Justice Annette Ziegler joined Roggensack’s concurrence
In a separate concurrence, Justice Brian Hagedorn writes that a statute allowing courts to reschedule and move proceedings “whenever it is deemed unsafe or inexpedient, by reason of war, pestilence or other public calamity,” along with the high court’s superintending authority, clearly supports the temporary suspension of the non-criminal jury deadlines.
Justices Rebecca Dallet and Ann Bradley joined Hagedorn’s brief opinion.
The order, posted late Tuesday to the court’s website, cites a state law and the Supreme Court’s “administrative and superintending authority” over courts and says justices had to move expeditiously to guide circuit courts “presently striving to balance” required trials and public safety concerns.
Affected proceedings include parental rights, civil commitments for mental health or alcoholism, evictions, guardianship proceedings and trials for some sex offenders seeking release from secure treatment centers after they’ve completed their criminal sentences.
In her 30-page dissent, Bradley lays the numerous issues she and Kelly have with the order, which they see as the conservative anathema of “legislating from the bench.”
She notes that the court’s rule-making authority is for procedural matters but that right to a jury trial within a certain time is a substantive right created by the Legislature.

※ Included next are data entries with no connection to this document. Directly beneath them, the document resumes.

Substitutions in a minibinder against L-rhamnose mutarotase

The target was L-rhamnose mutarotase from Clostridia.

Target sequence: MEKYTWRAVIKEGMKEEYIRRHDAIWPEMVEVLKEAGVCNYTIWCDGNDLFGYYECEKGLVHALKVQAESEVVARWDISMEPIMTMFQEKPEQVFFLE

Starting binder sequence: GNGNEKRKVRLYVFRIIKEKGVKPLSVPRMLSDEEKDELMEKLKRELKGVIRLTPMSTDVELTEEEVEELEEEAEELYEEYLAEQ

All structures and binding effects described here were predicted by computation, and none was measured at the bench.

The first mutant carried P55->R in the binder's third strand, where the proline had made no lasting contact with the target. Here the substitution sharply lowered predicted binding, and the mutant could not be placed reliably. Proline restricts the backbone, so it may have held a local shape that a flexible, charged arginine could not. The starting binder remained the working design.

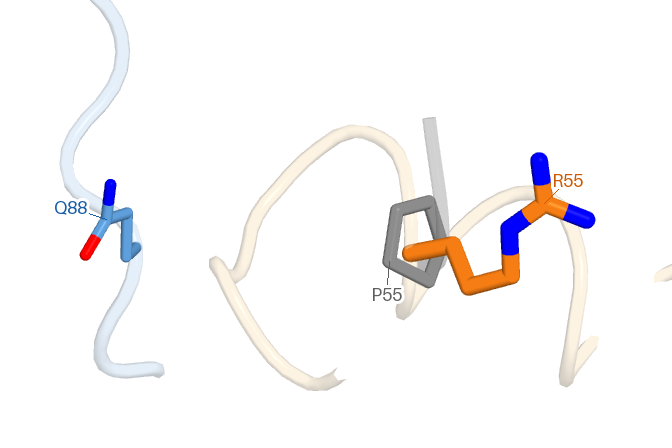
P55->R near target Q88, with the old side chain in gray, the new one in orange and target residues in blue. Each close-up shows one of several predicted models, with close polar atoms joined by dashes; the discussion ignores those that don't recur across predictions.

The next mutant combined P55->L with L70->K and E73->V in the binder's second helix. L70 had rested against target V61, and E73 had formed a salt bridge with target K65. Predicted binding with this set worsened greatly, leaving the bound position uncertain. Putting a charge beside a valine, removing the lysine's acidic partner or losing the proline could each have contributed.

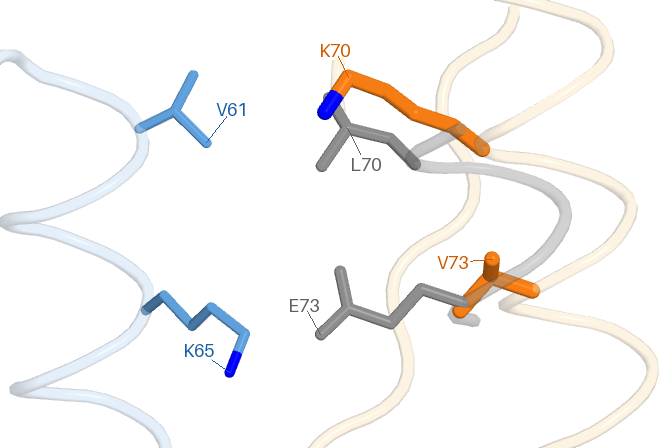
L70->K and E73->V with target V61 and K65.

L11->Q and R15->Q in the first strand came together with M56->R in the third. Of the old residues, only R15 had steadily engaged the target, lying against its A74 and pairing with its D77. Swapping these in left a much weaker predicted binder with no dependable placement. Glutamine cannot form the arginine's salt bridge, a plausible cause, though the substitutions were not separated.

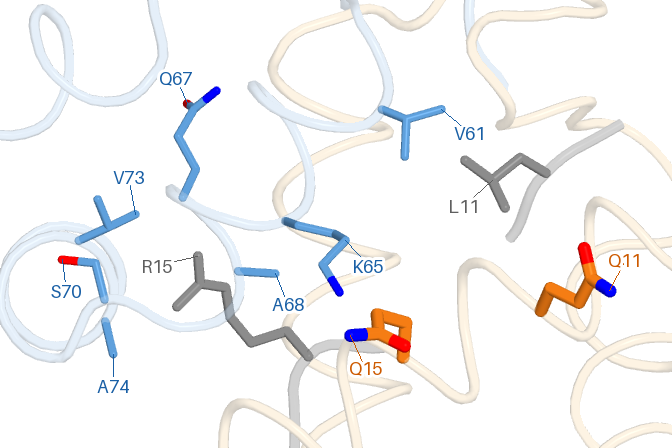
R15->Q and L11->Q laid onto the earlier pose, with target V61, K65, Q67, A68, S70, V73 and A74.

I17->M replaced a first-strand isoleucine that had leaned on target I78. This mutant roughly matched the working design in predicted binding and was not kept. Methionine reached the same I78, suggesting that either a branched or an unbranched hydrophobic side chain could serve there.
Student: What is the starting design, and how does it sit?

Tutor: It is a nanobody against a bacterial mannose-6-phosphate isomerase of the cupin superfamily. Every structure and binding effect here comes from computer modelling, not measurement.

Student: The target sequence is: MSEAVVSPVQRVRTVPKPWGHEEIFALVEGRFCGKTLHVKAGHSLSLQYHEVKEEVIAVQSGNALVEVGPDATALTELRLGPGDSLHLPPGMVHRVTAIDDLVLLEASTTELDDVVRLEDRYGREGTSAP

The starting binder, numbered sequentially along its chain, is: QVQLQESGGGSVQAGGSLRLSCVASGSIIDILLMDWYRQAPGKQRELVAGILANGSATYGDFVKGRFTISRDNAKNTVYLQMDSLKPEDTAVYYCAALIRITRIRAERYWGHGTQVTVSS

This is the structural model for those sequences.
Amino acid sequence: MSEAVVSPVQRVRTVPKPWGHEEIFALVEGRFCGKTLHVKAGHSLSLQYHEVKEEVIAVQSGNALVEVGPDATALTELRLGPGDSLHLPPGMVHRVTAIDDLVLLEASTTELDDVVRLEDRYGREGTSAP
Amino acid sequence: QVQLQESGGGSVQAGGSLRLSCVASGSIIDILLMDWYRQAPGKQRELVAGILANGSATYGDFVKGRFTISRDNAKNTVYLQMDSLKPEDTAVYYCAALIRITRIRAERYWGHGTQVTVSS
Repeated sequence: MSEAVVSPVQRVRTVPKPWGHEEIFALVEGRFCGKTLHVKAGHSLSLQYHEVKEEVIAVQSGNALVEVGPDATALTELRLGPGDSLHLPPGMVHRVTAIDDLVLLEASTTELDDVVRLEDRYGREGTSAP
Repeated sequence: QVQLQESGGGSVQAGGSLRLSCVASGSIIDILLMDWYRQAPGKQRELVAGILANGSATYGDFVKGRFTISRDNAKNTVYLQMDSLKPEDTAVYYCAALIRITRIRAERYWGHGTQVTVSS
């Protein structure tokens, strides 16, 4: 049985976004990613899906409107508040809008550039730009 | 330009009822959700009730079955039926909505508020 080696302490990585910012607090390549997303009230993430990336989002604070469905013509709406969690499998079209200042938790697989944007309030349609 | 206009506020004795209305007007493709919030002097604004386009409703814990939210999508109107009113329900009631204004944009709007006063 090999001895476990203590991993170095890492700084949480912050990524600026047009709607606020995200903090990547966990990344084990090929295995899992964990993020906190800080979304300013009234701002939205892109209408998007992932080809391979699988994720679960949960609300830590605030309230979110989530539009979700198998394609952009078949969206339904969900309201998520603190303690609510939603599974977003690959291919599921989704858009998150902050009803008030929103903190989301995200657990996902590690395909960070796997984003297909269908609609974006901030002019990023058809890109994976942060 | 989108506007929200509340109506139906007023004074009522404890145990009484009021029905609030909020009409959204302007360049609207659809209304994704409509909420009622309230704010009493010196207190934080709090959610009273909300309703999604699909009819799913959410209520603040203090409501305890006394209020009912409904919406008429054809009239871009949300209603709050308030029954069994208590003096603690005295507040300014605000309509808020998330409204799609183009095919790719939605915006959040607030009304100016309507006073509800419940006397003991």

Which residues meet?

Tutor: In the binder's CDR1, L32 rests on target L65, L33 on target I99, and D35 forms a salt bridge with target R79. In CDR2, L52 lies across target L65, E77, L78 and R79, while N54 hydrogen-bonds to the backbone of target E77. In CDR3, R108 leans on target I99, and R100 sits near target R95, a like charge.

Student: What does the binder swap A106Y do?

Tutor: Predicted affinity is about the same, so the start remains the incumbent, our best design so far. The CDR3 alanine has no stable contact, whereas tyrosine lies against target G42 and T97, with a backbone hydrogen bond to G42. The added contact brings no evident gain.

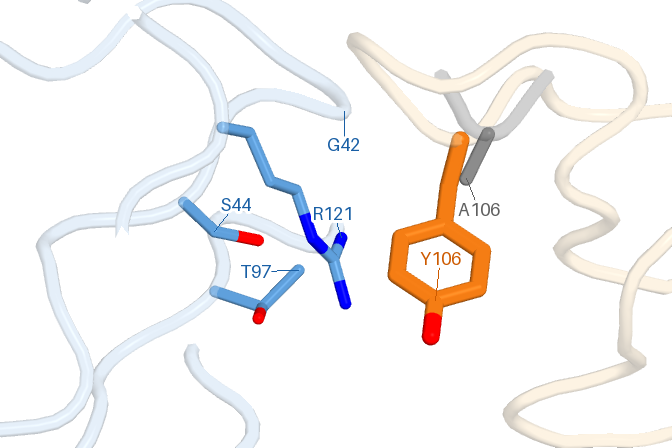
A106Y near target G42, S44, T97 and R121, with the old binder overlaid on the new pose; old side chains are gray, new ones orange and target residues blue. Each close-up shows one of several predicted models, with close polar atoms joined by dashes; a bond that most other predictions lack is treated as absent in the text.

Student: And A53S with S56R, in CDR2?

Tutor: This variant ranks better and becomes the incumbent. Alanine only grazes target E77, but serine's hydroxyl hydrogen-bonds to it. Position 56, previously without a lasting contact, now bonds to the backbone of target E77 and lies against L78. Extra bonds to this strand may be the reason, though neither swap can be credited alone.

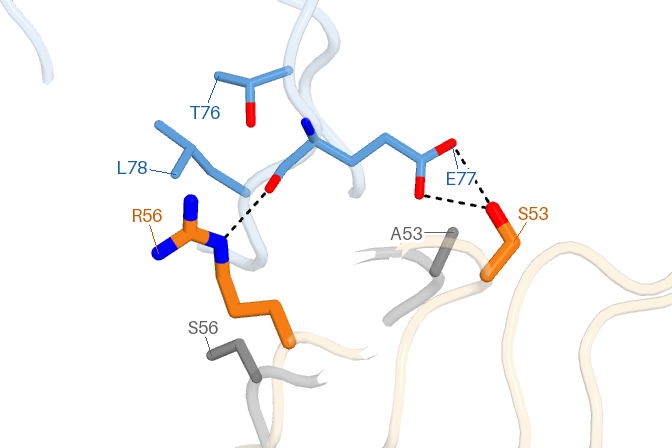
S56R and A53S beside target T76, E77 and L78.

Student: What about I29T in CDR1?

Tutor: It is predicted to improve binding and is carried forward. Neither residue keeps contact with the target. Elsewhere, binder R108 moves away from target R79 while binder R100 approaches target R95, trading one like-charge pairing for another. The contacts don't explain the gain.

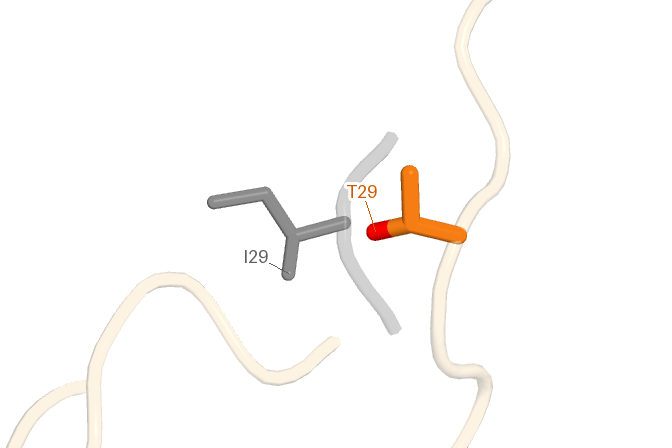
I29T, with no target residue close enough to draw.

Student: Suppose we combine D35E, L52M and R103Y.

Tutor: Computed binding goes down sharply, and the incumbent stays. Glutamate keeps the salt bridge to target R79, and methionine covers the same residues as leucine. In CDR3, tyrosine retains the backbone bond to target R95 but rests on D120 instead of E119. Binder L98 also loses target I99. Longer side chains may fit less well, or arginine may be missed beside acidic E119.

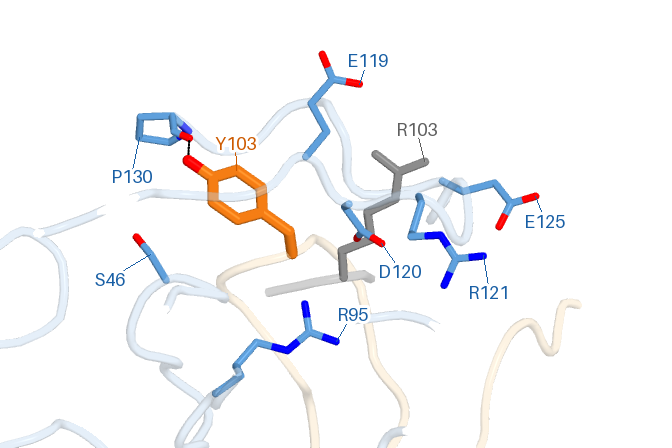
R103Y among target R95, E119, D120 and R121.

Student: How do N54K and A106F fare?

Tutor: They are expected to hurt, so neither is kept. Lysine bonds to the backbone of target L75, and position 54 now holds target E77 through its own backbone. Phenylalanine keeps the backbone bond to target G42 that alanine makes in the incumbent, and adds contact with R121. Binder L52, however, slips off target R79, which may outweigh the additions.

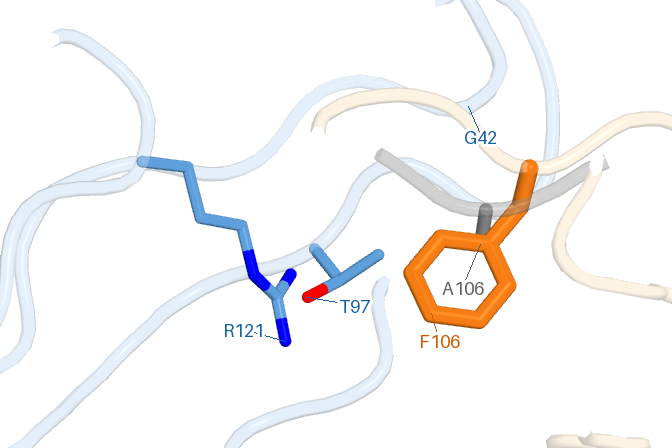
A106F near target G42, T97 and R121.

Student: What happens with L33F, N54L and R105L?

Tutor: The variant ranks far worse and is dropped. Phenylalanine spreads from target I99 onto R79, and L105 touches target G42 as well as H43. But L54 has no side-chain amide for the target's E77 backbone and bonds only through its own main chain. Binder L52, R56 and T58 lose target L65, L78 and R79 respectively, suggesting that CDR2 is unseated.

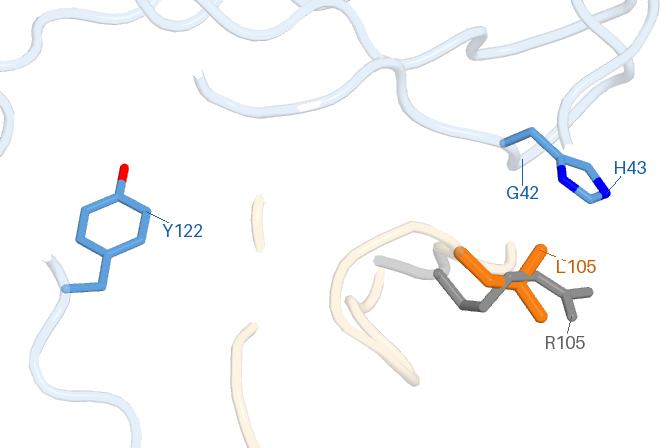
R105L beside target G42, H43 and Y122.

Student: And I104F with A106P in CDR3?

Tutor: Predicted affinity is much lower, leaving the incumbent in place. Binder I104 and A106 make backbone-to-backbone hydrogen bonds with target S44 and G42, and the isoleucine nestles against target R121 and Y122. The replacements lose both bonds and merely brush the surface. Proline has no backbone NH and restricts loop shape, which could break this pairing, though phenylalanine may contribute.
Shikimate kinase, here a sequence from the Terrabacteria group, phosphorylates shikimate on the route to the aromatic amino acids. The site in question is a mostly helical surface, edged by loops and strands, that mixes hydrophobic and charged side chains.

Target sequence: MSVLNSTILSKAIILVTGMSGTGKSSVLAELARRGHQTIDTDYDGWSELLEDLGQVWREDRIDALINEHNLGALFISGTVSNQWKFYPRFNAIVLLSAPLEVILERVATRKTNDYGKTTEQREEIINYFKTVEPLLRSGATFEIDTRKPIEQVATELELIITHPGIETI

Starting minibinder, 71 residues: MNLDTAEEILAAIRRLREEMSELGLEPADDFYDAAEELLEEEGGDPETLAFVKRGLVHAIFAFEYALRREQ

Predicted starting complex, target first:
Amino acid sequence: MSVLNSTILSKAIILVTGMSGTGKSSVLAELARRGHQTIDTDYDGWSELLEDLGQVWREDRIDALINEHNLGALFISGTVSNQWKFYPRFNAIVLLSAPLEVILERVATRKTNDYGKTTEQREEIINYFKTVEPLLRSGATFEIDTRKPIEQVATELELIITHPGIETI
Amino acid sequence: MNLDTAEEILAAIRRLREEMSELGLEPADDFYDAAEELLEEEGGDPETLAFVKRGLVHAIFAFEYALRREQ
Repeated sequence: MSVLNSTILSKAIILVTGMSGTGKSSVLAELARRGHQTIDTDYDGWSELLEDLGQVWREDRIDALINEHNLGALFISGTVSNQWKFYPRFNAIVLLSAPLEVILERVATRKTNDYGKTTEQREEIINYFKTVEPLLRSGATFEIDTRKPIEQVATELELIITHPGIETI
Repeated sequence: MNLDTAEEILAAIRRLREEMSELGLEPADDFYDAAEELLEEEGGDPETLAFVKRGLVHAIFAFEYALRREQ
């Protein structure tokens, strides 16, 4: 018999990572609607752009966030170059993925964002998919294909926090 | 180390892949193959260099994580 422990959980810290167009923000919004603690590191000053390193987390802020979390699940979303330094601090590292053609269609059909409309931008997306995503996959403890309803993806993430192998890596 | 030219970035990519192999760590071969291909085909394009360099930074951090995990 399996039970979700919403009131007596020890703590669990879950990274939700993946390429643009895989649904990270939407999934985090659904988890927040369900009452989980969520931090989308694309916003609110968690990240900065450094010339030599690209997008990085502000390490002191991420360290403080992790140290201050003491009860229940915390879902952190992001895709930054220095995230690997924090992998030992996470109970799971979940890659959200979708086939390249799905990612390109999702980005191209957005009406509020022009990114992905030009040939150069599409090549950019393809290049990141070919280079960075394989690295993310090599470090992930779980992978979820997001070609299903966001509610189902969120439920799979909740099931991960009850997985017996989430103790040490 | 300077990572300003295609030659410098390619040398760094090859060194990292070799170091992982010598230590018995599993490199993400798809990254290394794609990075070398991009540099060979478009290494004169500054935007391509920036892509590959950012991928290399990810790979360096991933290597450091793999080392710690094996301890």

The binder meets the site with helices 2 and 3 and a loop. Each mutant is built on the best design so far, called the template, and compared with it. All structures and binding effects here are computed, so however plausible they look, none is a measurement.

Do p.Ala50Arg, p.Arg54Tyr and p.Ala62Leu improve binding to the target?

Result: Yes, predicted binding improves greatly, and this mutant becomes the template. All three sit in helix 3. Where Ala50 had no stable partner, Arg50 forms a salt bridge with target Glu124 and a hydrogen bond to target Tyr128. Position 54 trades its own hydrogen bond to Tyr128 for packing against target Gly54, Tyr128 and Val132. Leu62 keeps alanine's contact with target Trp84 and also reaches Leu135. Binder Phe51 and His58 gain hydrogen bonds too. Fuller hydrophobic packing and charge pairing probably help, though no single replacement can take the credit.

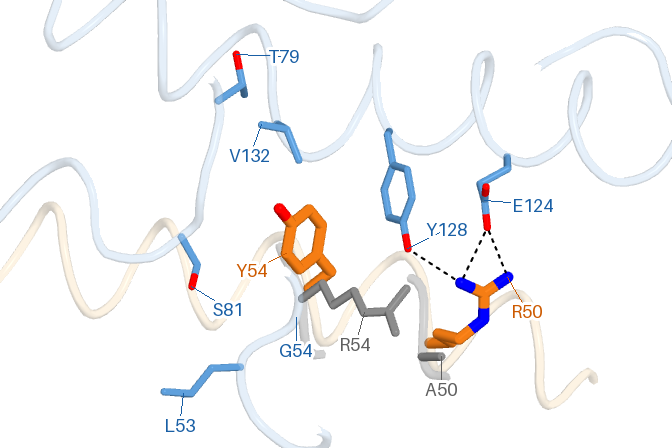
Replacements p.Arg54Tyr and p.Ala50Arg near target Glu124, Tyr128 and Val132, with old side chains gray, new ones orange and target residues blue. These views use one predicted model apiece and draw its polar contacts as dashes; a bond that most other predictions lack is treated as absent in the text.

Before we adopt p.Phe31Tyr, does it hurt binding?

She reads the statute regarding pestilence and other public calamity as giving each individual judge the authority to postpone or relocate a specific trial on a case-by-case basis, not granting the Supreme Court broad authority to suspend all trials.
Bradley suggests there is an absurdity in the fact the majority deems “constitutionally guaranteed jury trials dispensable” while another arm of government says liquor stores and bicycle shops are “essential” businesses allowed to operate during the same health crisis.
She also questions the majority’s strict adherence to giving notice about the hearing May 1.
“Why bother? The justices in the majority already made up their minds. Even if the court would vacate this order 30 days from now, reversing course at that point could not undo the majority’s infringement of litigants’ rights in the interim.”
Bradley concludes, “I cannot join this raw exercise of power. However well-intentioned, the court nonetheless transgresses the limits of its authority. I dissent.”